"Those in Federal Prison and Their Families Can’t Wait for the Ideal Reform Bill"

The title of this post is the title of Shon Hopwood's new entry over at Prison Professors.   This piece is styled as a response to the this lengthy Hill commentary by DeAnna Hoskins, the president and CEO of JustLeadershipUSA, which assailed the FIRST STEP Act as "a step backward [that] invites a scary future" (which I discussed critically here).  I recommend folks read everything in full, and I will here reprint how Shon's piece concludes:

I speak to and receive emails from thousands of families with someone in federal prison.  These families almost invariably support First Step.  At the Reform Now rally outside Capitol Hill in early July, many of these families explained how First Step will significantly improve their family’s lives — whether by forcing the Federal Bureau of Prisons to provide meaningful rehabilitation programs or housing their loved one closer to home.  The reform groups who oppose First Step weren’t present for the rally.  I wish they were.
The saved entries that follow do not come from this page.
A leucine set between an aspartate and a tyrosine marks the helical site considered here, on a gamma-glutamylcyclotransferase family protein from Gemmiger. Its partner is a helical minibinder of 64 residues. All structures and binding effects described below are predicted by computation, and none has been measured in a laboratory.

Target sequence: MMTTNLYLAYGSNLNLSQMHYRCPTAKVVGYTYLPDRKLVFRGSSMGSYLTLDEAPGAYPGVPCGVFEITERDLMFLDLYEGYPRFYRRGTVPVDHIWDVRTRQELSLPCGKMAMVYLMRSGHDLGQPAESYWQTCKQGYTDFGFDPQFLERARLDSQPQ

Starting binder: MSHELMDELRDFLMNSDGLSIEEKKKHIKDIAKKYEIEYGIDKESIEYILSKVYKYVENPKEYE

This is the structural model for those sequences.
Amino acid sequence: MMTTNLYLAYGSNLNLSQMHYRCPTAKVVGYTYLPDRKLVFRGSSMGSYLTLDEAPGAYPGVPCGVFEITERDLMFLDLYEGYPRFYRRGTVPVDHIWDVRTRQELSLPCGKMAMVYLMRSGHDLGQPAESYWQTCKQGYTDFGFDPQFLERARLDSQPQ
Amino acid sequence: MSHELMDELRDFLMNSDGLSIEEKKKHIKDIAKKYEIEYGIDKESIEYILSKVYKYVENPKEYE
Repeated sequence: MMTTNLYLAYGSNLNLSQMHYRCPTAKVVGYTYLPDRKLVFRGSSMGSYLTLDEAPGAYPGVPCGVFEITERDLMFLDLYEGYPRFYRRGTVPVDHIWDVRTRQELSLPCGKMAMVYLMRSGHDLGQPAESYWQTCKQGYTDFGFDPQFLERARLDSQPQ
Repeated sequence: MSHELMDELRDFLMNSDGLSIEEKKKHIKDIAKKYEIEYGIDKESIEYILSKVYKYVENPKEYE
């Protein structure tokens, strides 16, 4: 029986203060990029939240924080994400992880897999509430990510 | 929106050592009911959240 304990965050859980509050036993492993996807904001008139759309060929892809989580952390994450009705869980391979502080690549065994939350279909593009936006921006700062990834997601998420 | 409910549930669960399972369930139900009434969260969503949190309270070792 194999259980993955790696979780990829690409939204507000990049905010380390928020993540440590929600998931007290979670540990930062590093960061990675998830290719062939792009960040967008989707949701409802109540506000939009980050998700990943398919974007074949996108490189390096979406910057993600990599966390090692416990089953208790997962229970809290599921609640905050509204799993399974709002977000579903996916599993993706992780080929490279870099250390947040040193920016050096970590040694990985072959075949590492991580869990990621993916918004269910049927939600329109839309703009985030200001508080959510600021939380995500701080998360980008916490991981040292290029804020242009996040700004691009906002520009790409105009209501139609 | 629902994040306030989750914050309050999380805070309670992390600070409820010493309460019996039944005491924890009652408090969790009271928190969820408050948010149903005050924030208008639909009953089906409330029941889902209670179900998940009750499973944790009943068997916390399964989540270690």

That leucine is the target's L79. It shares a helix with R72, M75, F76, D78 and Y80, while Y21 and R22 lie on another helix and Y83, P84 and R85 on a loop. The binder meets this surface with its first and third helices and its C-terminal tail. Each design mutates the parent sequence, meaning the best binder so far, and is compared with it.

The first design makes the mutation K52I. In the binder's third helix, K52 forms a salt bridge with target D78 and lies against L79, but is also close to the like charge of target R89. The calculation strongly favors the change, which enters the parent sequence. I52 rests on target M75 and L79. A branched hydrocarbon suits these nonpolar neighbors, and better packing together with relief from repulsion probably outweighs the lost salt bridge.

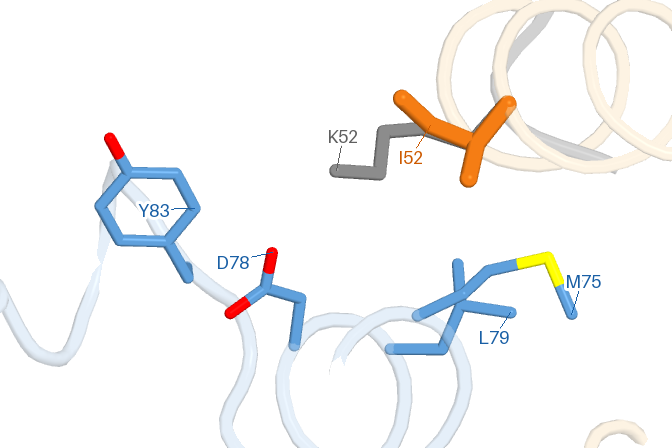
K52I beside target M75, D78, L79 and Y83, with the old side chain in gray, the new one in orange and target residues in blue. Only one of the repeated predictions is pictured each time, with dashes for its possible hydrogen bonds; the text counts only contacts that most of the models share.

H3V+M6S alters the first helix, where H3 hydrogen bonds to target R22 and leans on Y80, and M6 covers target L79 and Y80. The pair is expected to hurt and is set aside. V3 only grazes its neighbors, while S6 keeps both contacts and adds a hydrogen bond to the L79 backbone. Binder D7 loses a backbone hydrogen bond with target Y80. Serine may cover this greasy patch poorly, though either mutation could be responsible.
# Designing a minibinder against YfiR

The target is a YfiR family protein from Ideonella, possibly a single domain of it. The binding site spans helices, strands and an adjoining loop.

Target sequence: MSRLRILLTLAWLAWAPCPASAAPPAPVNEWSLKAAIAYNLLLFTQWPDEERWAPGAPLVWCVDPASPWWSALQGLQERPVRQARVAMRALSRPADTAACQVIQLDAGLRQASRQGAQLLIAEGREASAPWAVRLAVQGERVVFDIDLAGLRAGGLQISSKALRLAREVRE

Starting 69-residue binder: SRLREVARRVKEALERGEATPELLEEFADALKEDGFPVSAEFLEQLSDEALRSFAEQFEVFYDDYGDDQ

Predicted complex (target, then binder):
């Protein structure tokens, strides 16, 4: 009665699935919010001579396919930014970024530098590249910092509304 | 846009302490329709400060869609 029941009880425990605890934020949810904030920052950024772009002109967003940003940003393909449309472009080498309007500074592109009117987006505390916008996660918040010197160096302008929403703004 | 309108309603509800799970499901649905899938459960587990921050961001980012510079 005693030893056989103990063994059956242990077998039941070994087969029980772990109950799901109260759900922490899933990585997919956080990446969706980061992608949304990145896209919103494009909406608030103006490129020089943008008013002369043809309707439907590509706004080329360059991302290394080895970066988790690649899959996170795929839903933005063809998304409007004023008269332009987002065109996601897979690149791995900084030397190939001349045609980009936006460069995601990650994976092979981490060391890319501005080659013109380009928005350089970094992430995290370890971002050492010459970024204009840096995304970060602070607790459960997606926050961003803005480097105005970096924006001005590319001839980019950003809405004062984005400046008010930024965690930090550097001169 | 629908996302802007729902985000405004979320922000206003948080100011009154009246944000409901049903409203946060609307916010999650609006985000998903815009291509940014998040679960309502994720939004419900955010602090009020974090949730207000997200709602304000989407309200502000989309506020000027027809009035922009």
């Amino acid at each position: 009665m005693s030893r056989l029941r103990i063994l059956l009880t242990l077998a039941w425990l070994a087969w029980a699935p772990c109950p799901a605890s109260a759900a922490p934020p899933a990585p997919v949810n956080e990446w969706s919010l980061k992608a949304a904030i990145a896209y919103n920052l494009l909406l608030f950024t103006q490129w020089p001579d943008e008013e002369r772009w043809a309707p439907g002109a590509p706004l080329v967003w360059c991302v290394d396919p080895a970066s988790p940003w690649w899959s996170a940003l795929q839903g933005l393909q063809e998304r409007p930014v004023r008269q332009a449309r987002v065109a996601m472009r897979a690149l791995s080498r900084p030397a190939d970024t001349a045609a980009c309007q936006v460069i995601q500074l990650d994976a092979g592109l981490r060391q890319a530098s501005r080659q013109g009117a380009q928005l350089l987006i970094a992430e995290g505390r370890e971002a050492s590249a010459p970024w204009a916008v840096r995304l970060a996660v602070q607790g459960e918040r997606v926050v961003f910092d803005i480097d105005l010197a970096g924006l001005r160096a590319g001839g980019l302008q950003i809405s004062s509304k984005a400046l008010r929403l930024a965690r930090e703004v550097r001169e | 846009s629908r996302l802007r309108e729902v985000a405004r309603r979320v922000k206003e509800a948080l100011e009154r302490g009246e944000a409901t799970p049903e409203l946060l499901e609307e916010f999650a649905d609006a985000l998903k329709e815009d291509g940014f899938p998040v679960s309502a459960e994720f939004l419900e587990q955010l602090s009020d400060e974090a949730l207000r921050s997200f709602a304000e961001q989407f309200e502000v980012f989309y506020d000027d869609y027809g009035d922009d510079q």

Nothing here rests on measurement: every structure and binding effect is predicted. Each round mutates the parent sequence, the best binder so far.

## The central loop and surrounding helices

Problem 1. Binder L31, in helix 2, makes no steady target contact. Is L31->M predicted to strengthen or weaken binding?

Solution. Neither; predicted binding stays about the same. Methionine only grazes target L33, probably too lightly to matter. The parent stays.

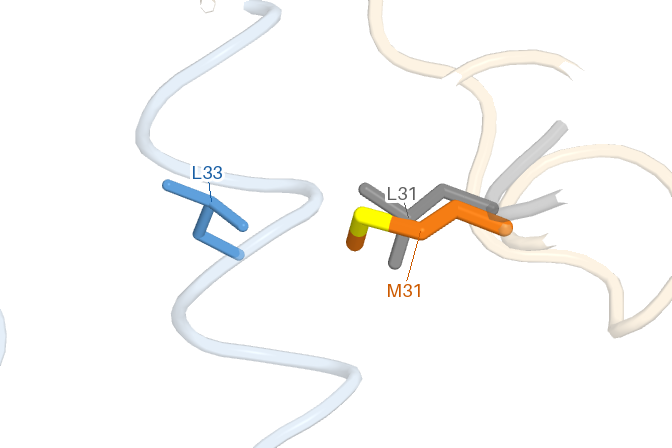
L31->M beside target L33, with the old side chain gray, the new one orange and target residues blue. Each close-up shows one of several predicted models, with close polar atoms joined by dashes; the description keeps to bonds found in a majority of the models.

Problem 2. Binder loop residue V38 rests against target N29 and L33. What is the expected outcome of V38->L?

They’d have a better understanding of what makes the federal prison system uniquely harmful to those who are inside it, and how First Step will alleviate some of those harms.

The families who aren’t supportive of First Step are mostly those with loved ones serving really long sentences or life in prison, and this won’t help them get out of prison — even as it is likely to improve the federal prison system overall.  I empathize with their pain and frustration.  But retroactively applicable sentencing provisions has no chance of passing this year.  Not even the Fair Sentencing Act of 2010 was made retroactive when Democrats had a supermajority in Congress and the Presidency.  It is hard to imagine the current Congress somehow doing better.
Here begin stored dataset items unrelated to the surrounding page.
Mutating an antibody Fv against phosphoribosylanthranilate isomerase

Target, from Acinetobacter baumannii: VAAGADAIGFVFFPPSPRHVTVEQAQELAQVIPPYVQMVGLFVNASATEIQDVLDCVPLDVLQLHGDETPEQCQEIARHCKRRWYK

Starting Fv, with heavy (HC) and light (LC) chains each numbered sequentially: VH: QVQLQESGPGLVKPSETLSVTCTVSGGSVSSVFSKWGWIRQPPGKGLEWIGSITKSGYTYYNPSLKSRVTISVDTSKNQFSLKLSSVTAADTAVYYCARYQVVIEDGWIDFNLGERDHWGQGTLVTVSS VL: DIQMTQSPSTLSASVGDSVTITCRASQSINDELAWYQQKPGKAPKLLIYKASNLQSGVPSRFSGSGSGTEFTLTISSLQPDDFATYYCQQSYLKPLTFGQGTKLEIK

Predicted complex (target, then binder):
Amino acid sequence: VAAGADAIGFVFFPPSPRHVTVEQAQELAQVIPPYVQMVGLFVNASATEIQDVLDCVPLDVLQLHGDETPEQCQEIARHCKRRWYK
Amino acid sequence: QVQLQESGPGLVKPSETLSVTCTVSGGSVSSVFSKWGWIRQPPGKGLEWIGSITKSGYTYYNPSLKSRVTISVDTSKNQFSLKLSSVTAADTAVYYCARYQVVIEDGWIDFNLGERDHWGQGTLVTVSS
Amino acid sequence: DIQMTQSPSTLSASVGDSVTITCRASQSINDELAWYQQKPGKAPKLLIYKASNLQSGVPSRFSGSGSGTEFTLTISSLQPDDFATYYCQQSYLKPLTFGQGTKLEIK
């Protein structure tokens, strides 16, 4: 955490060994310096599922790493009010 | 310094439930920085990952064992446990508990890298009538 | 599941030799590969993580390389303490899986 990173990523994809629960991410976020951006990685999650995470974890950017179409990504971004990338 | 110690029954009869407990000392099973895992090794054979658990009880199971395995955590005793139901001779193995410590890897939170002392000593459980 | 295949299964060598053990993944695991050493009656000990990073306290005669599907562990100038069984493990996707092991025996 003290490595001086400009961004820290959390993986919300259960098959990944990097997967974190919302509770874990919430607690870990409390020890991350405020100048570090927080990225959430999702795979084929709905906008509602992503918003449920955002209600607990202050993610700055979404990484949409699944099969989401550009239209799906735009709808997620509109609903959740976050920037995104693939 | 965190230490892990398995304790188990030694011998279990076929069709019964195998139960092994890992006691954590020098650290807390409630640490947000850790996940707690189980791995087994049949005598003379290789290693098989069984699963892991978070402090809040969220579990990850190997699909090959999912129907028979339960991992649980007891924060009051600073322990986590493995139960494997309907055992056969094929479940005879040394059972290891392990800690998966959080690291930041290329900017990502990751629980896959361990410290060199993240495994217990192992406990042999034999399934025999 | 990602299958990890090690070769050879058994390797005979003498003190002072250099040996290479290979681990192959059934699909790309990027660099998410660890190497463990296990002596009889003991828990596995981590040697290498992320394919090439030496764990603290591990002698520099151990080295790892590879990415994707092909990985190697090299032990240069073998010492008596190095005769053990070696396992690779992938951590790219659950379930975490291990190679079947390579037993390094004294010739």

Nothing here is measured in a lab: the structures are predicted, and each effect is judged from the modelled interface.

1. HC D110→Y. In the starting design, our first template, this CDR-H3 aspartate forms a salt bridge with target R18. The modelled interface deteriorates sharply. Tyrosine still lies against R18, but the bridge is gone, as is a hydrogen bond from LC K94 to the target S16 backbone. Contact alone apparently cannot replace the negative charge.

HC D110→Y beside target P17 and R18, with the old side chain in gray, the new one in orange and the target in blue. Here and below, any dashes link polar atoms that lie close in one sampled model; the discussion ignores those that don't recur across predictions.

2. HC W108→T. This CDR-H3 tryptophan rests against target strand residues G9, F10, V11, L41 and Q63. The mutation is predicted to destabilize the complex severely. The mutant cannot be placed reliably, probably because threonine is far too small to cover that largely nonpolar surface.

First Step along with some sentencing additions is the best bill we can get now in the current political climate.  If we don’t take First Step now, we will be waiting at least another two years for any possibility of federal prison reform.  If the past thirty years is a guide, we are probably waiting much, much longer.  Given the stakes, there should be an urgency on all sides to get this done.

I understand that many people have strong feelings against the current President, and that undoubtedly drives some of the angst against First Step.  Yet there can be fights about every other issue without simultaneously rejecting a federal prison reform bill that provides meaningful help to those currently in prison and their families.